- WORK TO COMPLETE
Return exactly those lines of the material below that fall between the line holding "In this incumbent, binder" and the line holding "N32 in CDR1", inclusive.

- RECORDS FOR PROCESSING
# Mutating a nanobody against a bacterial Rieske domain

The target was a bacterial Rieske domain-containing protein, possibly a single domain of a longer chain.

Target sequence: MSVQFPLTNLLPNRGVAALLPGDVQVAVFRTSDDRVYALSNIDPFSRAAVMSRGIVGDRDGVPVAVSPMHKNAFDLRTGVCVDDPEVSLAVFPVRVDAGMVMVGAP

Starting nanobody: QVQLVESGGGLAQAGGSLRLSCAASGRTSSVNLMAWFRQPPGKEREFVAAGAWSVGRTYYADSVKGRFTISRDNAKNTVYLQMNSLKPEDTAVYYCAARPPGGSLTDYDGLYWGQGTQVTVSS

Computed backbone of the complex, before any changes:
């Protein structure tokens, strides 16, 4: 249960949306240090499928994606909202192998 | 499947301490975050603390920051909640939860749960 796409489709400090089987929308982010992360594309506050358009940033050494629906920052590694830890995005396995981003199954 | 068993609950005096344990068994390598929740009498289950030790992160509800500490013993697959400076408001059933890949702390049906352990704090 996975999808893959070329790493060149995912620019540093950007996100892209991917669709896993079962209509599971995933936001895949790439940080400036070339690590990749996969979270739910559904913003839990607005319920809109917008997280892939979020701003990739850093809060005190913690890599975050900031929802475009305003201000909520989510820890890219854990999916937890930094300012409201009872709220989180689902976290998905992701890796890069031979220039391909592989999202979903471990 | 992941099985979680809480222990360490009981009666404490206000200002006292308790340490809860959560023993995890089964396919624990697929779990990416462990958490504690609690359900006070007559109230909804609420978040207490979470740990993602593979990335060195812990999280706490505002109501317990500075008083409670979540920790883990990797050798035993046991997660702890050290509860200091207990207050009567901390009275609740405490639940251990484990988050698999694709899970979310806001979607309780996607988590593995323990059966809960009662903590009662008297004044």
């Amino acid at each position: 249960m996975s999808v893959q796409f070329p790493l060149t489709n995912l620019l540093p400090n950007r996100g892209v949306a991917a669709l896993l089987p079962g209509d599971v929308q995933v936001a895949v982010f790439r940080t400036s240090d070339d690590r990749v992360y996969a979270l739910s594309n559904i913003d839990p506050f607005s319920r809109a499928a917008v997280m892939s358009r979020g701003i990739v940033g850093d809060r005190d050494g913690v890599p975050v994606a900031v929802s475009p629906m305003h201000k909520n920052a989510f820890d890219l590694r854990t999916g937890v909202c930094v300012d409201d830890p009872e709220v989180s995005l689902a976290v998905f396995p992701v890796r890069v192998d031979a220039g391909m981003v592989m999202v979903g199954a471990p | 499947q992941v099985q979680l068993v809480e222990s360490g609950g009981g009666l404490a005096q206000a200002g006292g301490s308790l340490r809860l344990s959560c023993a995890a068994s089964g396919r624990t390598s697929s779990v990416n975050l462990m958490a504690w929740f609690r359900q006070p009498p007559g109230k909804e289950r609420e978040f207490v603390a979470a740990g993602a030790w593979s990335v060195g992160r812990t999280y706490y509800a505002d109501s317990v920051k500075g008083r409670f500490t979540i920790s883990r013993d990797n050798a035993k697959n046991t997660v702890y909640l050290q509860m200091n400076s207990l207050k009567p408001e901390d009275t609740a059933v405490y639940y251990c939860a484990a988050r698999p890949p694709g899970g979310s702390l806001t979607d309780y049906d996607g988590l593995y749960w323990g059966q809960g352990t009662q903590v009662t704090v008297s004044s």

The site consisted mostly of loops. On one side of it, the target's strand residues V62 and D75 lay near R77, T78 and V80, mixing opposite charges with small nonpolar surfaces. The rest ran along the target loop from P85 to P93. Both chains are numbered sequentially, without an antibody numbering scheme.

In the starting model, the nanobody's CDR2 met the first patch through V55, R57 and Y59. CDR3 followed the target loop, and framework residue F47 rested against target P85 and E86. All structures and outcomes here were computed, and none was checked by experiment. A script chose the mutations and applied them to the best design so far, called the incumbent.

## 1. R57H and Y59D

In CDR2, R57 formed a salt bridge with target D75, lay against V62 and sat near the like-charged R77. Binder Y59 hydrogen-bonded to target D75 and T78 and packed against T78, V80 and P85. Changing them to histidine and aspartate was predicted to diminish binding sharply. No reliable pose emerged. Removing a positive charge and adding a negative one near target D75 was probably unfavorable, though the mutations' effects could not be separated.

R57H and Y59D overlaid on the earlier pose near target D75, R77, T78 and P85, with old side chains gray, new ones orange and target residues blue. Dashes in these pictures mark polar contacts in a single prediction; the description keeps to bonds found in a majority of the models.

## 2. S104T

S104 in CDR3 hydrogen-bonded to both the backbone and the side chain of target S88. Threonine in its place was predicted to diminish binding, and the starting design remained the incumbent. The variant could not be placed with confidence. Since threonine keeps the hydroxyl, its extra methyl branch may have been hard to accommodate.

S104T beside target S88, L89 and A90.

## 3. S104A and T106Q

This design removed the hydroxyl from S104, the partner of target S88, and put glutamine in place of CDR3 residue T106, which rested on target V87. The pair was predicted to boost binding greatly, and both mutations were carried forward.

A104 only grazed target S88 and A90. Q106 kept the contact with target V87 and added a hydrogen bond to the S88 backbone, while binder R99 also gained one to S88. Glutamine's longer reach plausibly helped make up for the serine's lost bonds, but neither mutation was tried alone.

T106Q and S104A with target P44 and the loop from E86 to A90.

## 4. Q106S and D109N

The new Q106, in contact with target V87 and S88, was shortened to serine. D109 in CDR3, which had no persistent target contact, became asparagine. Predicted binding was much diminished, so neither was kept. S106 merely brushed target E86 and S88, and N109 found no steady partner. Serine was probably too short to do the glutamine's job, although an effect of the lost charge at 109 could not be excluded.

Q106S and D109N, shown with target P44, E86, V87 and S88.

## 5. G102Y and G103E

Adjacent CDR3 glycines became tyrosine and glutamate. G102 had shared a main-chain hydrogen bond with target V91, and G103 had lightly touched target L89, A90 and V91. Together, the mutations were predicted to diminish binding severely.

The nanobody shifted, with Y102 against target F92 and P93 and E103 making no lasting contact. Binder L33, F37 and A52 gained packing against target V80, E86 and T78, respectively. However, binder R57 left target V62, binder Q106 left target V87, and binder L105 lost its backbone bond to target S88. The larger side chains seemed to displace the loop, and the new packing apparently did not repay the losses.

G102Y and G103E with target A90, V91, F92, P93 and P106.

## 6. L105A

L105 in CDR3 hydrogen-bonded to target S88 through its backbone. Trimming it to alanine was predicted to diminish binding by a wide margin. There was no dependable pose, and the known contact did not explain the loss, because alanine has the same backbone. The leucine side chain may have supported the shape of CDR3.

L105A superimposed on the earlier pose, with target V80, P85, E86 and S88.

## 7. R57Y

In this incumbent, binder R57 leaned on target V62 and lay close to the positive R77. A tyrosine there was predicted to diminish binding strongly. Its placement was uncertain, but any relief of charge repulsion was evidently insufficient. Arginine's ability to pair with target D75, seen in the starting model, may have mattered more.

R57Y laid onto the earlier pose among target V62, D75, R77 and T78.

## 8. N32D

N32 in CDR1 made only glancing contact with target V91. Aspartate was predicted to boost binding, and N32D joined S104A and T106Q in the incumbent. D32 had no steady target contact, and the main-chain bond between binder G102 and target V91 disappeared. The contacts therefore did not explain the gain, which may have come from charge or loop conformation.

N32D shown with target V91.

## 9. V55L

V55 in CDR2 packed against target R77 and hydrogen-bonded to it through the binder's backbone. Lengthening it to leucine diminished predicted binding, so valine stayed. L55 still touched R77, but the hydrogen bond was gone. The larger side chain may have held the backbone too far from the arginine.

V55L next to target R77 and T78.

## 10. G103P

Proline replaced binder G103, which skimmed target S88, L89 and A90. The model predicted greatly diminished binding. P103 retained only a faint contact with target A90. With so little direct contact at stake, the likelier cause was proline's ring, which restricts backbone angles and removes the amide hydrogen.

--

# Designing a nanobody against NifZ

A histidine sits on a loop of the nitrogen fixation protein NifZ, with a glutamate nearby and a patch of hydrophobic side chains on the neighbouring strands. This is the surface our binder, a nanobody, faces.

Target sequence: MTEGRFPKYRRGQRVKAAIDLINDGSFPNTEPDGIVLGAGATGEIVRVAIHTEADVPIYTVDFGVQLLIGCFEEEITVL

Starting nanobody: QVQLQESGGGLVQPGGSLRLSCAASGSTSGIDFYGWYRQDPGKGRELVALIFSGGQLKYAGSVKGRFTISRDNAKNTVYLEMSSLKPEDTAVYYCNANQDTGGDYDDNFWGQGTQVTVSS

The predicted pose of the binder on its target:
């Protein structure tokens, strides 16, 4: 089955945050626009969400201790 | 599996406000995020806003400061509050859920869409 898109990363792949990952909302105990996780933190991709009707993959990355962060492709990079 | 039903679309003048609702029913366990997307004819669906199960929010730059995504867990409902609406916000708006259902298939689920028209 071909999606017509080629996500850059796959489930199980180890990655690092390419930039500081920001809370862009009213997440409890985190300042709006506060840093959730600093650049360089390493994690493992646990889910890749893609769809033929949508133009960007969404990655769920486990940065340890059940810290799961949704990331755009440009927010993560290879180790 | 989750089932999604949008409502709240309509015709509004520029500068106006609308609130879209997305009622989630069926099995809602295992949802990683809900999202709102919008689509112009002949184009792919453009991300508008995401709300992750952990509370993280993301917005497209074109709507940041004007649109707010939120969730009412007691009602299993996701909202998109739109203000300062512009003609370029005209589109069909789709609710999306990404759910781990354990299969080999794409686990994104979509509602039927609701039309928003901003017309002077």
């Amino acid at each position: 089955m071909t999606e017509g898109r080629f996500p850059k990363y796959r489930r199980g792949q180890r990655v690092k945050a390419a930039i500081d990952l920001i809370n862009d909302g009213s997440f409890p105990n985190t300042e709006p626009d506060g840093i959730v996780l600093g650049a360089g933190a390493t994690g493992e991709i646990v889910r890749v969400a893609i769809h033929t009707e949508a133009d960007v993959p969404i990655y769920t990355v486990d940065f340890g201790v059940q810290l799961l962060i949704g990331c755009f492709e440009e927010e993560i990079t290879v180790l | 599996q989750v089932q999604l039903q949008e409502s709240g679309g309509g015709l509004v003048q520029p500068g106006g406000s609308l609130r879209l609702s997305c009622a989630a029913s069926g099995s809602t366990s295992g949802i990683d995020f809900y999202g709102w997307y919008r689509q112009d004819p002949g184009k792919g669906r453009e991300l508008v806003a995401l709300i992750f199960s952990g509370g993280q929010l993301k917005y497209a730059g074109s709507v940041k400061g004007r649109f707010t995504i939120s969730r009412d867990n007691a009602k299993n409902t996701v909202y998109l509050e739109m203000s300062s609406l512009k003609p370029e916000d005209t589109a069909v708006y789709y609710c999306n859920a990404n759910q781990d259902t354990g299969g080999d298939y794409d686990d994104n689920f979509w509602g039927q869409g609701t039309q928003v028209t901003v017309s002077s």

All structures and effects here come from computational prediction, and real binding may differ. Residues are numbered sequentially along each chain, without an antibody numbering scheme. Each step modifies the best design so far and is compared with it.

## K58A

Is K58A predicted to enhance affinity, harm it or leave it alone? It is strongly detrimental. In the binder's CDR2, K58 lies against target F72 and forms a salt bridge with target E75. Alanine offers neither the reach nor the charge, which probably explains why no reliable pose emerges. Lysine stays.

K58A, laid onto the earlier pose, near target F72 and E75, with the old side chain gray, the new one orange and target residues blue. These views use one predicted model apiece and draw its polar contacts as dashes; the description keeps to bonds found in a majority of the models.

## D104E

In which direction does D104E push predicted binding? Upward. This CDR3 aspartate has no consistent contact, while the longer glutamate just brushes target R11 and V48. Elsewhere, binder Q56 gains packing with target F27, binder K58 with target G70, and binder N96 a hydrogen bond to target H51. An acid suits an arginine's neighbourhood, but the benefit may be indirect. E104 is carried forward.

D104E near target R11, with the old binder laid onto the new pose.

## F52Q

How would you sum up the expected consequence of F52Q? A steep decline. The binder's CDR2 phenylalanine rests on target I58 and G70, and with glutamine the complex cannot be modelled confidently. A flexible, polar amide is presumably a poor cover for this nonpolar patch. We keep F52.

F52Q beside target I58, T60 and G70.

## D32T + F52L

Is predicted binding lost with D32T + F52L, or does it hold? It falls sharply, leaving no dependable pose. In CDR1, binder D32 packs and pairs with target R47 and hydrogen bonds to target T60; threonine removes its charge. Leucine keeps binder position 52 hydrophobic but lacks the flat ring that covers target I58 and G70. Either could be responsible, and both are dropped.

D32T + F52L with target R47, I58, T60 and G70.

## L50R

--

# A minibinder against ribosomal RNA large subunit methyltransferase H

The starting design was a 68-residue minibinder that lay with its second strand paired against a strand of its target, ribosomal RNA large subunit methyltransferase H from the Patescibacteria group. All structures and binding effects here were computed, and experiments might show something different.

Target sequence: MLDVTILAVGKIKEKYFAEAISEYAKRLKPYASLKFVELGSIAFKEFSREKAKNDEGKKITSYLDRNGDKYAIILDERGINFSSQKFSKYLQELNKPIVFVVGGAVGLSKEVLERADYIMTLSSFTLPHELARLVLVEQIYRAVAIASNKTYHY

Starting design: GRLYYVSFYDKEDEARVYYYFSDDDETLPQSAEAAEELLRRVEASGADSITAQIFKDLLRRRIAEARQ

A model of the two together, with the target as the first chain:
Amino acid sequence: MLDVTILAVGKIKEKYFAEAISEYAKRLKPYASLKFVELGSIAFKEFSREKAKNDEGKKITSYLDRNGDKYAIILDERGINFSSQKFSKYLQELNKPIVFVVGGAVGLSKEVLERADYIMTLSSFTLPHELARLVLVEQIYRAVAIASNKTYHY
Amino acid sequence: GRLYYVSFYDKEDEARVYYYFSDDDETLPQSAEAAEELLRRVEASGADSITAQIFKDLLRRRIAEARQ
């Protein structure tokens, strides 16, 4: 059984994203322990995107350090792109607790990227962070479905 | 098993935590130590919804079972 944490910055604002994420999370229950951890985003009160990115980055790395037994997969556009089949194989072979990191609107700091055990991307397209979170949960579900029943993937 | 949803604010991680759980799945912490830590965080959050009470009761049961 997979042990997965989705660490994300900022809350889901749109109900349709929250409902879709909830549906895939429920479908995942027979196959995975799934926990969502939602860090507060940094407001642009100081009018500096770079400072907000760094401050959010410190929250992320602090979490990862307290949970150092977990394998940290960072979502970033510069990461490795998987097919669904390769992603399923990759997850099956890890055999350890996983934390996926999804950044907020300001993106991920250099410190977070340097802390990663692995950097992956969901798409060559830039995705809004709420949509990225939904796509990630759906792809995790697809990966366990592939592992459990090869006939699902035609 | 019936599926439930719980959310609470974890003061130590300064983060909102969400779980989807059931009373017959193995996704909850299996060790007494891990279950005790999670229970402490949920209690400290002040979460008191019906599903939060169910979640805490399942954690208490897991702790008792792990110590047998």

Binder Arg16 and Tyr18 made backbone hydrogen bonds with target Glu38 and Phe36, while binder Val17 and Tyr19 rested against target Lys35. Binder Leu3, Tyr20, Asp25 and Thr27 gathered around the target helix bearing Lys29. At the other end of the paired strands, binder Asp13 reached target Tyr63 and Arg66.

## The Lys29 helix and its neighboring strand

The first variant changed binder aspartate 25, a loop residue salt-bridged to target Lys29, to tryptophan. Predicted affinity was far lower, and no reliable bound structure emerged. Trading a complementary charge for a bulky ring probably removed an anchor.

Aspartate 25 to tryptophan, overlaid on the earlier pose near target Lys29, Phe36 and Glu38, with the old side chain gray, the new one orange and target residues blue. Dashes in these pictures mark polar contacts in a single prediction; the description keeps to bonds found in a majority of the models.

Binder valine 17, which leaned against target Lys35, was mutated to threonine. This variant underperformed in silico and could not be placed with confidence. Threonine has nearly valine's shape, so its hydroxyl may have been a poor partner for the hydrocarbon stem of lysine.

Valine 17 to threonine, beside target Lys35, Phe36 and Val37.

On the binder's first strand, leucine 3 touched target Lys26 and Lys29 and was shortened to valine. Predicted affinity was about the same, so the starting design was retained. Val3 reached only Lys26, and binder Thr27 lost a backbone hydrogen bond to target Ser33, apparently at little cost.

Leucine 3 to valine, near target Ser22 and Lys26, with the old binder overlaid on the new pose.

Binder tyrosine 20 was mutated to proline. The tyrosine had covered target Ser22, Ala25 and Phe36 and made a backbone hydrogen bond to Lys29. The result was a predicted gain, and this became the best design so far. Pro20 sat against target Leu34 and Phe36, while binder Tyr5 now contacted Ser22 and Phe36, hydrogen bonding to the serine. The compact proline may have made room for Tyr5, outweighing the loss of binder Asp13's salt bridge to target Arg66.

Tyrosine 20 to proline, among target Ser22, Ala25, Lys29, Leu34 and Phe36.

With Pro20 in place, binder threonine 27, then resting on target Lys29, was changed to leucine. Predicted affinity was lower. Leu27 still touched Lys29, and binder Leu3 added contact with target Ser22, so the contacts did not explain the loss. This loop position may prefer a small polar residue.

- RESULT OF THE EXERCISE
In this incumbent, binder R57 leaned on target V62 and lay close to the positive R77. A tyrosine there was predicted to diminish binding strongly. Its placement was uncertain, but any relief of charge repulsion was evidently insufficient. Arginine's ability to pair with target D75, seen in the starting model, may have mattered more.

R57Y laid onto the earlier pose among target V62, D75, R77 and T78.

## 8. N32D

N32 in CDR1 made only glancing contact with target V91. Aspartate was predicted to boost binding, and N32D joined S104A and T106Q in the incumbent. D32 had no steady target contact, and the main-chain bond between binder G102 and target V91 disappeared. The contacts therefore did not explain the gain, which may have come from charge or loop conformation.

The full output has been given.